On March 7, a group of senators introduced a bipartisan bill allowing the U.S. president to ban the social networking site TikTok, owned by the Chinese company ByteDance, from operating in the country. Last week, the House Foreign Affairs Committee approved a similar bill.

The White House had given government agencies in the United States 30 days to completely remove the TikTok application from all computers and phones used by government officials. The new rules will affect only work equipment.

More than 20 U.S. states, Canada, as well as political structures of the European Union also banned TikTok downloads to government devices.

According to U.S. officials, TikTok could pose a threat to national security.

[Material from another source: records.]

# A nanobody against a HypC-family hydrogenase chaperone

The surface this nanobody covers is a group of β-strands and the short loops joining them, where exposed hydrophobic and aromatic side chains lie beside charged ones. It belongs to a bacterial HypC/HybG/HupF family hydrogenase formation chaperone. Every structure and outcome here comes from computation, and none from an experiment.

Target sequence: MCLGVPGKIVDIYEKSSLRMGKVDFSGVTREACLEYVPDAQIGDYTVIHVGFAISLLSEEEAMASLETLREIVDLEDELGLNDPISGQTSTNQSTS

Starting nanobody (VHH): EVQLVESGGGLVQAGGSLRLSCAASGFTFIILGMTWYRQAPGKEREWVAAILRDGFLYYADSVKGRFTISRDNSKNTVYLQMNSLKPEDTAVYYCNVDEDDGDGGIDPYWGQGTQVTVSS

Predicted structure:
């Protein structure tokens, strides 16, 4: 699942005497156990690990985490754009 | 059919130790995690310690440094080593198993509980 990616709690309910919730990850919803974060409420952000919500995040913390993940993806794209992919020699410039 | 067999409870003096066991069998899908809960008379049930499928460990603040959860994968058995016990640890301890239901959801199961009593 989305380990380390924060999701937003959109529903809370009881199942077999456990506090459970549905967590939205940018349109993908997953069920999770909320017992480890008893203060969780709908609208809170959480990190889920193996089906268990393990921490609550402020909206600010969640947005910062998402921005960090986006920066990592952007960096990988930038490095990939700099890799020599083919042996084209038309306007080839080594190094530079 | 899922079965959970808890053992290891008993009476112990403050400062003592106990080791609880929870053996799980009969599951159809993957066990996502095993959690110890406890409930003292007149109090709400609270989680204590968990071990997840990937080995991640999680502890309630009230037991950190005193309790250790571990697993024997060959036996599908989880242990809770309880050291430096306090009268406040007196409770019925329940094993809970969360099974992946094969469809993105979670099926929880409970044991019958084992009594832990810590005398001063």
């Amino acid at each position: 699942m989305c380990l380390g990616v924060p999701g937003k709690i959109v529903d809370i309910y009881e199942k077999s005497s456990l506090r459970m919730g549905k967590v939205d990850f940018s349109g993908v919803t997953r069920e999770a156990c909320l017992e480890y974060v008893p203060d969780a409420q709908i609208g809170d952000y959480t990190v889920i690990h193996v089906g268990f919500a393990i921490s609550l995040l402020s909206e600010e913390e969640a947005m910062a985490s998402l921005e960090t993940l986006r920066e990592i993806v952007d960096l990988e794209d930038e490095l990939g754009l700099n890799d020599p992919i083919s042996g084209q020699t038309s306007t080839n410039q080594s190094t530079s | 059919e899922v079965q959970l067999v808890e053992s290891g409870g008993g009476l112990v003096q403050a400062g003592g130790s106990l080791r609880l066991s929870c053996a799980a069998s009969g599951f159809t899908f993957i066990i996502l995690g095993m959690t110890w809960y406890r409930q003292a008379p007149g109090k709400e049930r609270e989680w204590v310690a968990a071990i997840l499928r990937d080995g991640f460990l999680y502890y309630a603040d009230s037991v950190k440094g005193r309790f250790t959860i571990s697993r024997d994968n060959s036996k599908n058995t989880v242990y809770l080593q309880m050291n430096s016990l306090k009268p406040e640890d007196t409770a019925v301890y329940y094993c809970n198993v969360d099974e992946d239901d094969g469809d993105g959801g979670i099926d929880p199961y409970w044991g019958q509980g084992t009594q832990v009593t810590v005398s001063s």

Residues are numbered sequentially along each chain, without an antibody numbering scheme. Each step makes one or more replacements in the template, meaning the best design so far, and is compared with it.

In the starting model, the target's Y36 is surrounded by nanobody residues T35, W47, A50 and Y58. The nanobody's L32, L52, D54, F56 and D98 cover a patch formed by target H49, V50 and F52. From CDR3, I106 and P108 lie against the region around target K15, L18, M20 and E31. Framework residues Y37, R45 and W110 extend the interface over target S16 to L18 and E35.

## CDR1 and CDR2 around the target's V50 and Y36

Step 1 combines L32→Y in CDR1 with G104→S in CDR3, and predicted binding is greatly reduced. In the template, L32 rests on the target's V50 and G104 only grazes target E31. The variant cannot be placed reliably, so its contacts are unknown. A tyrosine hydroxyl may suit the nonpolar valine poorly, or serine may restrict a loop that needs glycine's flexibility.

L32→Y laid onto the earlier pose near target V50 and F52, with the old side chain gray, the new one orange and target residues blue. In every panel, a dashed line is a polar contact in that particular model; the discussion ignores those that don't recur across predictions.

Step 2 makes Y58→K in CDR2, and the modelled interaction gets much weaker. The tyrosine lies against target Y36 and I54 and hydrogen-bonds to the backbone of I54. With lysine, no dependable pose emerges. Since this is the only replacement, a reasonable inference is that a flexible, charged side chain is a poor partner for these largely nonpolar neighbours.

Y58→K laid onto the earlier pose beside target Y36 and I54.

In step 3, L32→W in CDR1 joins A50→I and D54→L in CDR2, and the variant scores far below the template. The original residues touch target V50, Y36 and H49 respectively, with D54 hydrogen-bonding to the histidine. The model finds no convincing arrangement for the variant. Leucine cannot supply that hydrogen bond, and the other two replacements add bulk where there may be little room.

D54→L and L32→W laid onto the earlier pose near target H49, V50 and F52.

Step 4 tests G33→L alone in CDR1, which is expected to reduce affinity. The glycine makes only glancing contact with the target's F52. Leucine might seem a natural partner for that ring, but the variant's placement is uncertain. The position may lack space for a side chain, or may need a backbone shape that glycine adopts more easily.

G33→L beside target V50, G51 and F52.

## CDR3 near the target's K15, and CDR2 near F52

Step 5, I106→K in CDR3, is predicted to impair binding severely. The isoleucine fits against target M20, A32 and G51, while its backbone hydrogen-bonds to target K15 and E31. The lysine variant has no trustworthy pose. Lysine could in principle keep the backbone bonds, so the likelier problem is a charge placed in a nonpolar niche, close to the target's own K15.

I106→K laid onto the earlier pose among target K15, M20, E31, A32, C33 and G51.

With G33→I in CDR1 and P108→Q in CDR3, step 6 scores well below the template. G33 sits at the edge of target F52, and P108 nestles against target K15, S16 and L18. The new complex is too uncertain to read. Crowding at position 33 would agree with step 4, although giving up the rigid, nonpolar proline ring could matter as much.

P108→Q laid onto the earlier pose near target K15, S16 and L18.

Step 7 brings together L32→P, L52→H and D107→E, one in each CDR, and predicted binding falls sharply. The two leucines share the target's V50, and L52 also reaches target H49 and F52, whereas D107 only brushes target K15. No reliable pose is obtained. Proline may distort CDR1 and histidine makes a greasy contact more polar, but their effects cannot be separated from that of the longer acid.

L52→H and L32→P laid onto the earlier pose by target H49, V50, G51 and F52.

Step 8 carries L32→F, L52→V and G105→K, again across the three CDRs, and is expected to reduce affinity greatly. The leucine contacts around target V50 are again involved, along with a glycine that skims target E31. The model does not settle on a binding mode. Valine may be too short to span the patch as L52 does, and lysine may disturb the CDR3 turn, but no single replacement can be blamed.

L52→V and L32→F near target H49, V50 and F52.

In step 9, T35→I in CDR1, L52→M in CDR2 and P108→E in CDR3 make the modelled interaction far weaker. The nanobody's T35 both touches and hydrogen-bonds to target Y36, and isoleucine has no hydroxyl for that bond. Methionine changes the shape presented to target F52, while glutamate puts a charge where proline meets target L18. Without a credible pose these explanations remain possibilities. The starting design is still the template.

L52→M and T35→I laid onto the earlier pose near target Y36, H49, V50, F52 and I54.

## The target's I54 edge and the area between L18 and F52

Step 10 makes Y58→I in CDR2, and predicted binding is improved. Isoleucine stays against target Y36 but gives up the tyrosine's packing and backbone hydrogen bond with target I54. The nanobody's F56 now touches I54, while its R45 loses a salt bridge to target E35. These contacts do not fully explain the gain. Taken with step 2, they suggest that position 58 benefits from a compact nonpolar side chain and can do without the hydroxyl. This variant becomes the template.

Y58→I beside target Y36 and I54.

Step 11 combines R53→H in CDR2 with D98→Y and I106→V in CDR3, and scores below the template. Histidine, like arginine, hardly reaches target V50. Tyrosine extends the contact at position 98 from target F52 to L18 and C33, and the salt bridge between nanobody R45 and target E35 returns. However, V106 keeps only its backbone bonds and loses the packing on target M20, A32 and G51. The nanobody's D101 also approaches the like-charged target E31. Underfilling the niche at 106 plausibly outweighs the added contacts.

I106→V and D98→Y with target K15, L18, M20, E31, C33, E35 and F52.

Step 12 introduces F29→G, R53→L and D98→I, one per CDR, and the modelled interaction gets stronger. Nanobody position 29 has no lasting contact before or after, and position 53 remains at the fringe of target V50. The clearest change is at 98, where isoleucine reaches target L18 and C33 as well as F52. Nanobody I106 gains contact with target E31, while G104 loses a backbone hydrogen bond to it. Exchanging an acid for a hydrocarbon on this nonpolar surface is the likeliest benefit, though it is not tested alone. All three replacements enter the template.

“We have clearly expressed our concerns about TikTok, and apps like TikTok. We have concerns about a number of countries, including China, as they seek to use Americans’ digital technology and data to harm and create a risk to our national security, that’s obvious,” said White House spokeswoman Karin Jean-Pierre.

One of the main problems in the U.S. sees the collection of users’ personal data, which Beijing could use to its advantage.

“Data about a particular user, even something as simple as location data, can be used to gather any information and can be a way to access not only personal information, but also information of organizations that are part of the country’s critical infrastructure,” explains Anton DeBura, director of the Information Security Institute at Johns Hopkins University. – The definition of critical infrastructure is very different from what most people think of it as. It includes not only military facilities and nuclear power plants, but also banks, financial institutions, food processing companies, biotechnology companies, educational institutions and many other organizations where sensitive information can be obtained. Just knowing what places you visit can make enemies interested in you. For example, you work for a large financial institution that they would like to infiltrate. And so they can use phishing attacks via email or text messages to get into your mobile devices or other gadgets.”

However, not everyone in the U.S. is happy about the prospect of a TikTok ban. In particular, the human rights organization American Civil Liberties Union (ACLU) wrote an open letter to Congress, which urged not to block the work of the social network in the country. The bill violates Americans’ right to freedom of expression, according to ACLU senior policy advisor Jenna Leventoff.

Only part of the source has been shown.